+++ Source records

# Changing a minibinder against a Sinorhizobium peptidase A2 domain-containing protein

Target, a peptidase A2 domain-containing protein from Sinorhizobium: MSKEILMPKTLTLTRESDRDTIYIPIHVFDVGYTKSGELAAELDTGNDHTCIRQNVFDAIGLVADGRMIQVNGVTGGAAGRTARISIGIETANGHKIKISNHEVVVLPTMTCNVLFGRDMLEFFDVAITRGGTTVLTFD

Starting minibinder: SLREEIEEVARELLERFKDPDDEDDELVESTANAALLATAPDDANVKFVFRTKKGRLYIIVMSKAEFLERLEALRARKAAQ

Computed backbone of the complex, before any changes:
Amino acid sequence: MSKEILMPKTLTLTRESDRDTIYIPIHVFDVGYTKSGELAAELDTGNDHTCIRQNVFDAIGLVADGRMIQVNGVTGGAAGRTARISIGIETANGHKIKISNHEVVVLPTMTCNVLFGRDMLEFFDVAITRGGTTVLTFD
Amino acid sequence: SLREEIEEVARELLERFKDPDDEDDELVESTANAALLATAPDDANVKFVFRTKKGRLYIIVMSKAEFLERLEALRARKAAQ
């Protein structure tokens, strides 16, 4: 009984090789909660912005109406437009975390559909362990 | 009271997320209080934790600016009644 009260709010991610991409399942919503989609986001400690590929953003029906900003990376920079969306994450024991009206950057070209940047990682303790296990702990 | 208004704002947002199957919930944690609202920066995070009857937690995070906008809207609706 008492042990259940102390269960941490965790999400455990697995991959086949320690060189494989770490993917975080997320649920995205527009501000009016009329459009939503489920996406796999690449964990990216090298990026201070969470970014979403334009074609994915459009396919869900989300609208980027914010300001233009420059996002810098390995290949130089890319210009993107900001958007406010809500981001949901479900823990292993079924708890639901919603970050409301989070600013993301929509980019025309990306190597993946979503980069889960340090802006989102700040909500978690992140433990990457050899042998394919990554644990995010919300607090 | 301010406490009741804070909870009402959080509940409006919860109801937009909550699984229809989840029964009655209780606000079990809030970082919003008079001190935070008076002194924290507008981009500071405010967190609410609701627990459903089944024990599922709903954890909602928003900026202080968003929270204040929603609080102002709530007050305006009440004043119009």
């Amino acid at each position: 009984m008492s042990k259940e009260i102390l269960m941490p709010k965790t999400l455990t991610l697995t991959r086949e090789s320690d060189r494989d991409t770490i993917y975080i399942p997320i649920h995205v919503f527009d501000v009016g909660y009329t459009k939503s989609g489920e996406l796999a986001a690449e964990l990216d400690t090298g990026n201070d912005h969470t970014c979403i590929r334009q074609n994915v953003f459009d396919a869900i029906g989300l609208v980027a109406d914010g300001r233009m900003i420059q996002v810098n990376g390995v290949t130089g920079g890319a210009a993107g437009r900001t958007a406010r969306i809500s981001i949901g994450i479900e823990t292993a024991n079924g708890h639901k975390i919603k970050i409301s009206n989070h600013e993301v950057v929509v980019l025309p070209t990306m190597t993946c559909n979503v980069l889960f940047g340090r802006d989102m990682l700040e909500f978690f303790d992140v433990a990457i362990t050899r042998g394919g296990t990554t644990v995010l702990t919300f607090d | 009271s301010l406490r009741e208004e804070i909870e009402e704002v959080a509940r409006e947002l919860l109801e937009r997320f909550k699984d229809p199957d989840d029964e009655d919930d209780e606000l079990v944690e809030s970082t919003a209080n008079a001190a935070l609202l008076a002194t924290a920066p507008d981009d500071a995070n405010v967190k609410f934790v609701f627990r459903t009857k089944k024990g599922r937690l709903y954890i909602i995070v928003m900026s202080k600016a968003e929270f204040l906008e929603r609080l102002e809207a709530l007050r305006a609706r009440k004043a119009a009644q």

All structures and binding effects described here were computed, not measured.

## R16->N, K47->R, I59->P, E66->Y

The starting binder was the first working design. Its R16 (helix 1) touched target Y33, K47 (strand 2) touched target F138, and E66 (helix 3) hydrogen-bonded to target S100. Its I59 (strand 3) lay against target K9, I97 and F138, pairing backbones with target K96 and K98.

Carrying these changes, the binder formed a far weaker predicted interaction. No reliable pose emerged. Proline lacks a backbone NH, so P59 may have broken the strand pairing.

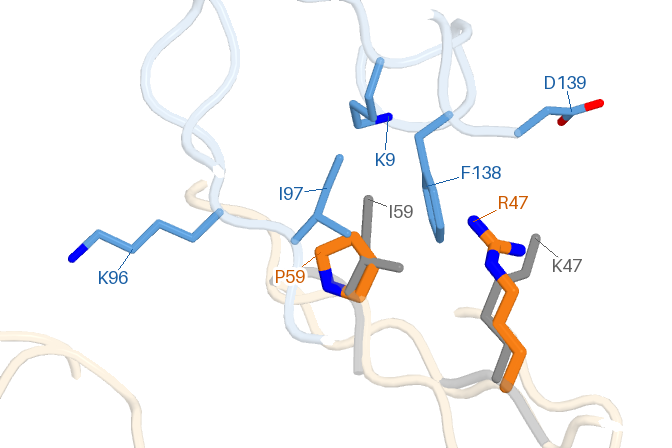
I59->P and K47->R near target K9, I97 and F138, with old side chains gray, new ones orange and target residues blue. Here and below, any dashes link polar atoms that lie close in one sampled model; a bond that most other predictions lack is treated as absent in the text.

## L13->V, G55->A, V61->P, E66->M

++++++
+++ Source records

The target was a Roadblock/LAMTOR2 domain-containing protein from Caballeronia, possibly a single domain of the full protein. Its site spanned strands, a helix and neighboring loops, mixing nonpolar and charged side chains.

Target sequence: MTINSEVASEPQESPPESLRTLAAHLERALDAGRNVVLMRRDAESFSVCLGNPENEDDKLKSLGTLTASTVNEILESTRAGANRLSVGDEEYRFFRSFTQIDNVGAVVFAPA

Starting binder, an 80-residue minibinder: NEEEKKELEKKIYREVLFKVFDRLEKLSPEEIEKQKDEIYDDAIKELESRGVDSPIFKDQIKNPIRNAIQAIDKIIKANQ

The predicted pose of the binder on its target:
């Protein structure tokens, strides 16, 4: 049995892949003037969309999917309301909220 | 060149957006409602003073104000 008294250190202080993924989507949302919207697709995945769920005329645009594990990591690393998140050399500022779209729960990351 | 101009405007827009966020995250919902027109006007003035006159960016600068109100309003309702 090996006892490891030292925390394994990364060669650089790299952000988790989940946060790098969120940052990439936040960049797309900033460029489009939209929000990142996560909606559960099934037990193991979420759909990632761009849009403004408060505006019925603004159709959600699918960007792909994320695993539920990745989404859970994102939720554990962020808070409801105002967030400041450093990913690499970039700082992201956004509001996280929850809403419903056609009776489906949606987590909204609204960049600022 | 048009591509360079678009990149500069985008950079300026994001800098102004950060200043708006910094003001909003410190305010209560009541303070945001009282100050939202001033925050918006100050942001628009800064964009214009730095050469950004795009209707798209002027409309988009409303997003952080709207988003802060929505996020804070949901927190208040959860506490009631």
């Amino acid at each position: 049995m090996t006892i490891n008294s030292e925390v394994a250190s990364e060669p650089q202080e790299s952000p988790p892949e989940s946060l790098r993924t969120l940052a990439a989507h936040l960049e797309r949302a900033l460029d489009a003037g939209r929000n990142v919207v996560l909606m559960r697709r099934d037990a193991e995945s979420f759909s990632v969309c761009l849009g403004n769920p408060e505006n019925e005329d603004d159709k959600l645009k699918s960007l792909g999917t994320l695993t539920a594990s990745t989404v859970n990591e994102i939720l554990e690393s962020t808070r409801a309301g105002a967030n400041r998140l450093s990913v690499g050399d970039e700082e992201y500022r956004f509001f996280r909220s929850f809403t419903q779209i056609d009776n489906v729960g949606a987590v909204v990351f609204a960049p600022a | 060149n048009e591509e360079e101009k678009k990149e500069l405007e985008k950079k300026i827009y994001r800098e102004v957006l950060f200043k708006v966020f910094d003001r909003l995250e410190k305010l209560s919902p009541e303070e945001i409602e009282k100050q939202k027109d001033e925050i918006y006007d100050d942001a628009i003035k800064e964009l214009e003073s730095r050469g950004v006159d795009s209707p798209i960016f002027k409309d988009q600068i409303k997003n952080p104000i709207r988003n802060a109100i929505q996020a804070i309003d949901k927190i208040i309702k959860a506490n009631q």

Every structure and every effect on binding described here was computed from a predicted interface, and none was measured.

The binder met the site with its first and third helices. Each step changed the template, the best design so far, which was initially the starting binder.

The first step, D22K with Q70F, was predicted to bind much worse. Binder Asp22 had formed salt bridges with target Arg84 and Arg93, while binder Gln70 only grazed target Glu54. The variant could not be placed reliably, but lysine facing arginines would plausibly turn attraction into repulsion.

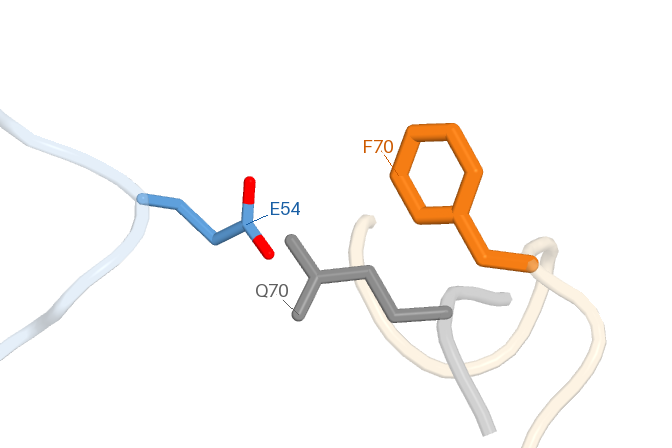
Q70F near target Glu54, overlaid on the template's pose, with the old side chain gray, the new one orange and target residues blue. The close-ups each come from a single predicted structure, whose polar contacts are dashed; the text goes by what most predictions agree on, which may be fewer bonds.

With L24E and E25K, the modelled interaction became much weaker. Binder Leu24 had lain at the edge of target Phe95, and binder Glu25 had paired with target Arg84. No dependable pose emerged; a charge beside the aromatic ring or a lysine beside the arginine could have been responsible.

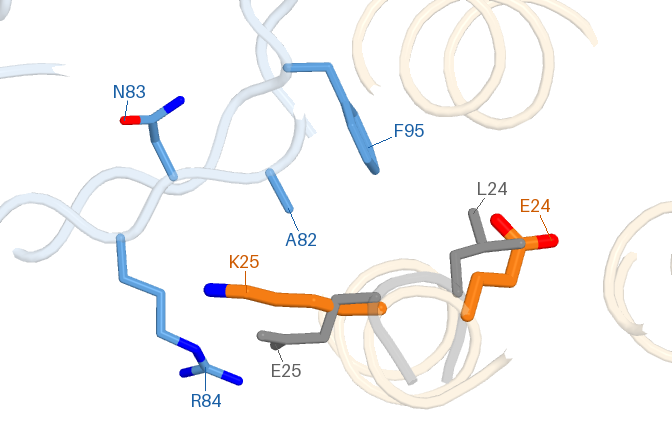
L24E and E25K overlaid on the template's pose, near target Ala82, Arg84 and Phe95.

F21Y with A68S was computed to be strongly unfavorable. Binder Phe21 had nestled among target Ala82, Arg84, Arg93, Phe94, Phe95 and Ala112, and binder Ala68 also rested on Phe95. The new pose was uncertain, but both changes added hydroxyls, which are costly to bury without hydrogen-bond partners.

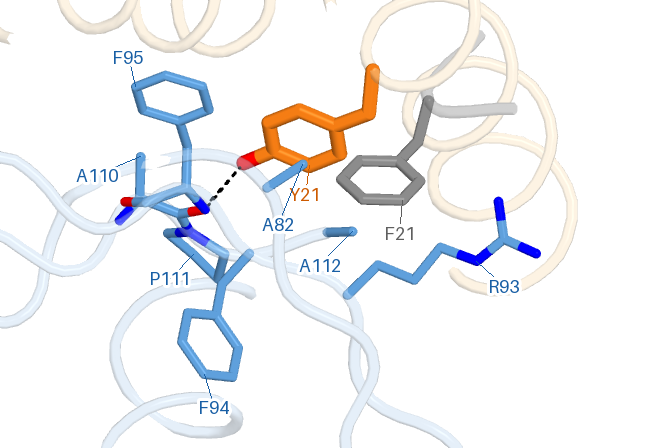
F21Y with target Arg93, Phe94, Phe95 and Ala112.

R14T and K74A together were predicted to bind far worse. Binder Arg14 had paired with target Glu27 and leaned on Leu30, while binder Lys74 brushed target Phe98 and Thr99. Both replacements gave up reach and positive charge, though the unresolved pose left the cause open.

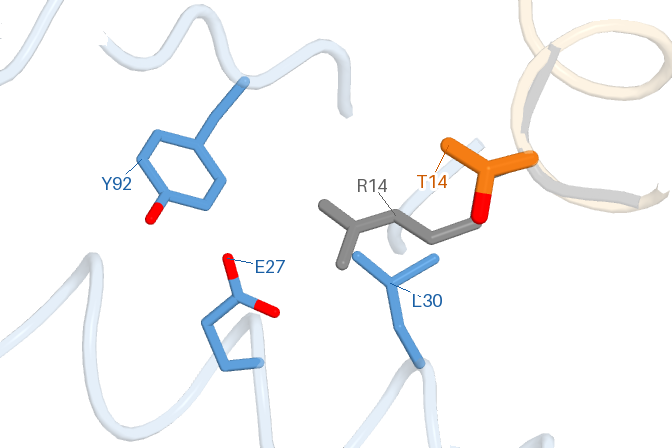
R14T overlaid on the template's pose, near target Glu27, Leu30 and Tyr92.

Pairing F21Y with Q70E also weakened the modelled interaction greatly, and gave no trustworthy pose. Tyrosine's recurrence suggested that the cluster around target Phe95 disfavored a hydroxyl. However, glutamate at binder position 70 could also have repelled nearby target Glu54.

++++++

A word-for-word copy of the lines above from the one with "Target, a peptidase" through the one with "Computed backbone of", inclusive, is the only output wanted.

Target, a peptidase A2 domain-containing protein from Sinorhizobium: MSKEILMPKTLTLTRESDRDTIYIPIHVFDVGYTKSGELAAELDTGNDHTCIRQNVFDAIGLVADGRMIQVNGVTGGAAGRTARISIGIETANGHKIKISNHEVVVLPTMTCNVLFGRDMLEFFDVAITRGGTTVLTFD

Starting minibinder: SLREEIEEVARELLERFKDPDDEDDELVESTANAALLATAPDDANVKFVFRTKKGRLYIIVMSKAEFLERLEALRARKAAQ

Computed backbone of the complex, before any changes:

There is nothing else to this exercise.